FINANCIAL MATTERS: The duties of a Central banker
In advance of the
third meeting this year of the central bank’s (CBN) rate-setting
committee (MPC), the quantity of tea taken in our banking halls has
gone up noticeably.
Arguably, the
supposedly rejuvenating qualities of this beverage, and the ungodly
hours that bankers are required to put in daily, could account for the
fact of its increased consumption. But bankers in the country today,
have more problems than this. The industry appears to have fallen in on
itself.
Aside from the
massive loan loss write-offs since August last year, rates in the money
market have nudged record lows on a daily basis. In part, this is
because the central bank’s most recent shot at bringing the industry’s
practices and philosophies up to scratch has made the traditional
haunts of banks’ wunderkinds (the capital market, the downstream sector
of the oil and gas industry, and the top-end of the build-to-own real
estate market) no longer attractive.
Surprisingly, a
much bigger part of the industry’s worries arises from the fact that
the central bank’s attempts to repair the damage to the financial
sector as part of its efforts to help a return to growth and the repair
of households’ balance sheets has had several adverse unintended
consequences.
Better governance
requirements, more robust risk management frameworks, and all of the
apex bank’s quantitative easing have not driven a recovery in the
industry’s intermediation function. Retail rates suggest a total
disinterestedness on the part of bankers with growing the liabilities
side of their balance sheets.
It is as if the
banks were telling deposit-rich segments of the economy to go away with
these deposits. At the same time, there ain’t much activity on the
asset side of the industry’s balance sheet. At this point, no one is
quite certain what the problem is. Nor for that matter what the
possible solutions might be.
Of course, having
taken a rap on the knuckles for immediate past excesses, the industry
is not minded to take risks at the margin anymore. So, one can
understand the reluctance to create speculative credits. But having
offered all manner of inducements and comfort arrangements in support
of a return to credit growth, the central bank ought now to be
concerned about the failure of banks to create meaningful credit in the
last two quarters.
So, what does the
apex bank do in addition to its existing policies? This is where I
think the increased tea drinking in the industry has more to do with
attempts by industry operatives to discern the monetary policy
trajectory through reading the tea leaves, than with the refreshment
offered by the beverage.
On this score, the
central bank has a lot to do still.
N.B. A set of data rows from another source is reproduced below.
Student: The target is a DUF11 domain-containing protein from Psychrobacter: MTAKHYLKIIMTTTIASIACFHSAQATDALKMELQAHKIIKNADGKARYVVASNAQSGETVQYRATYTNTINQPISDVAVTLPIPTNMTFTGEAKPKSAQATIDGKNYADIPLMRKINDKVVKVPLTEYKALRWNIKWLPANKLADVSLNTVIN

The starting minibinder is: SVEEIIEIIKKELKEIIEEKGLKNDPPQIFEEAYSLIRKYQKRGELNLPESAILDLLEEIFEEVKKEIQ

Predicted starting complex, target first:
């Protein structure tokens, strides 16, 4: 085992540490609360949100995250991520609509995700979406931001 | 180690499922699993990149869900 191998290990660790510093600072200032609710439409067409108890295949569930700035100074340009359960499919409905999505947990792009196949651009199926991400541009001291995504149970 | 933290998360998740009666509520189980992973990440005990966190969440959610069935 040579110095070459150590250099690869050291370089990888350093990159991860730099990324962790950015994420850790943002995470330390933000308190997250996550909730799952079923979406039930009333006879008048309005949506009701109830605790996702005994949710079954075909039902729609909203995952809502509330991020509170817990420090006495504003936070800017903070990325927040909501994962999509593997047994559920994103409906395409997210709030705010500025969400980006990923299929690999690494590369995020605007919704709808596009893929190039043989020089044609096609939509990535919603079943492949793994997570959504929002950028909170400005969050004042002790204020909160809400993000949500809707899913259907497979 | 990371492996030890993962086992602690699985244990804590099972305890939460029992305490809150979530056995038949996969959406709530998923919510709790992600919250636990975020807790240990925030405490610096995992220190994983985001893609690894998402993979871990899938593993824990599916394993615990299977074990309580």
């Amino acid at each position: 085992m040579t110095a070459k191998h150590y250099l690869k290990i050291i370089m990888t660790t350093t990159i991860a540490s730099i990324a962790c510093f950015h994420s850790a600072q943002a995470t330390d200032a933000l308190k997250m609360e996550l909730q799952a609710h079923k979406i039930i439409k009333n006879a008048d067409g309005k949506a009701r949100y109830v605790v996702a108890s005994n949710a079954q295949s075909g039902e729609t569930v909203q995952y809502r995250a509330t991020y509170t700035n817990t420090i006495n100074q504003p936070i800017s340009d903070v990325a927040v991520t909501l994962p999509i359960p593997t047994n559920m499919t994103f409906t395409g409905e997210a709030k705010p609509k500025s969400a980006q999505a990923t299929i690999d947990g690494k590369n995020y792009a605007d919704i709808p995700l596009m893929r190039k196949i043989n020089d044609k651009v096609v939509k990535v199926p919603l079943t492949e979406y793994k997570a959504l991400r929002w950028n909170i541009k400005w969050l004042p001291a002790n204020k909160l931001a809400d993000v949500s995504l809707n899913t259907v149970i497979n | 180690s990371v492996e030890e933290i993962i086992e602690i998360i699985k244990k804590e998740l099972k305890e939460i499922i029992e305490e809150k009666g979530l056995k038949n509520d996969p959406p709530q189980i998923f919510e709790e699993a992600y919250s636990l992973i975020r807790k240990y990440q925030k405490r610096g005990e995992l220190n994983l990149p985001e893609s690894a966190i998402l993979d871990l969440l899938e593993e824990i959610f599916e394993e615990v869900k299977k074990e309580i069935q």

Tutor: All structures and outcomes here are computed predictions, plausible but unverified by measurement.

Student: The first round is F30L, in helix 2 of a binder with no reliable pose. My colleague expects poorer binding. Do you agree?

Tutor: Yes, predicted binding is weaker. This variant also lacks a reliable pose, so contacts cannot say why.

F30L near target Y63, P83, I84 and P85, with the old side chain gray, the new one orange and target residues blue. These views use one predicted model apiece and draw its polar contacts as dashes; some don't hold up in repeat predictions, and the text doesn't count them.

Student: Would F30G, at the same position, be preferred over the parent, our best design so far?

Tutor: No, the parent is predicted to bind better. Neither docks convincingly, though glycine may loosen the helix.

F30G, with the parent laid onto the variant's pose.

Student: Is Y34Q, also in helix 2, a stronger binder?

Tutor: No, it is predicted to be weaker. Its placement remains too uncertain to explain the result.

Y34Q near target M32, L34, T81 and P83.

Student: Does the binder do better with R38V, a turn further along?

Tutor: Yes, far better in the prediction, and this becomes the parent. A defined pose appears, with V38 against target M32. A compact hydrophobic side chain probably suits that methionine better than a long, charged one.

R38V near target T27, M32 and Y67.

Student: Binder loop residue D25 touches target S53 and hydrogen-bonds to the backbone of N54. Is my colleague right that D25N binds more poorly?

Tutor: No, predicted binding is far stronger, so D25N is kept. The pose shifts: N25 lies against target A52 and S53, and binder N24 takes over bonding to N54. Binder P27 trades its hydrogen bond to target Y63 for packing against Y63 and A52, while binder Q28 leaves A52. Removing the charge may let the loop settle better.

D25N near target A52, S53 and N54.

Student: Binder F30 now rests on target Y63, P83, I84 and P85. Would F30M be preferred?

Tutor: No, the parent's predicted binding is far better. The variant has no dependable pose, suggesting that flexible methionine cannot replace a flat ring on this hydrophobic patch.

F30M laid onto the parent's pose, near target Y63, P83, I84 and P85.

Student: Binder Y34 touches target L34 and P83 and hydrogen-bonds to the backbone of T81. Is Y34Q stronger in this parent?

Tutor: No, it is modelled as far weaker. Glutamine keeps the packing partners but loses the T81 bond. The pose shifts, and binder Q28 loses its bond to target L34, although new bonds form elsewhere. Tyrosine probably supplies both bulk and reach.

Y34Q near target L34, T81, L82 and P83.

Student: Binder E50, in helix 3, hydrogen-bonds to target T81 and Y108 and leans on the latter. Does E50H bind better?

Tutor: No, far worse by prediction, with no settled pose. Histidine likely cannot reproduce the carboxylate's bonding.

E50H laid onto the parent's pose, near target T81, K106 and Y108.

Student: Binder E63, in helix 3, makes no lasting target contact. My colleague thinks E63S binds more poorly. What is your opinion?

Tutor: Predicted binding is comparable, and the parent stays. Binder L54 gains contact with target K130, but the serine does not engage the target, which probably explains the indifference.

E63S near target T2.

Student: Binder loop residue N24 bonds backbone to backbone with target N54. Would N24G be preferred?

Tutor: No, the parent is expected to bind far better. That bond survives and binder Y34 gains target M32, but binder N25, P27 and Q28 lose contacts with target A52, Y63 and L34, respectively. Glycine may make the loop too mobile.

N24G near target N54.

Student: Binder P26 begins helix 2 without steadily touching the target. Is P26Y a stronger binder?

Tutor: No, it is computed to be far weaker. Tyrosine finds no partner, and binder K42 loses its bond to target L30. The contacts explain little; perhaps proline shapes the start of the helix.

It is increasingly useful to find
references in the central bank’s publications to the fact that owing to
current policies, inflation expectations in the domestic economy have
become properly anchored.
However, there are
good reasons to believe that there remains some confusion in the
economy about which of two things the apex bank should be addressing
its limited resources to. An independent monetary policy or a fixed
(managed) exchange rate policy? In the face of shocks to the economy in
the nature of recent events, which levers do the markets expect the CBN
to pull? And in which direction? Clarity on this would help to anchor
market expectations better than any declaration to the same effect
could.
But by far the
greatest need is for the central bank to restore the traditional
understanding of its functions. Under its immediate past governor, the
fervour with which the CBN took up the “Vision 20: 2020” thing created
the impression that single-handedly the apex bank could propel the
economy into the league of emerging economies.
The 2004
consolidation turned economic logic on its head. Bigger banks were now
to drive economic growth, rather than banks growing in response to the
needs of a growing economy. With all this focus on the financial
services sector’s capacity to grow the economy, the finance ministry
went to sleep.
Macroeconomic
policy, fiscal and monetary was in the CBN’s court. Truth is that as a
statement of policy nothing could be more wrong. To use an earthier
metaphor, to the extent that it is responsible for fiscal policy,
government has its foot on the economy’s accelerator. The apex bank, on
the other hand, applies the brakes.
Time for the MPC to help remind the economy of this relationship!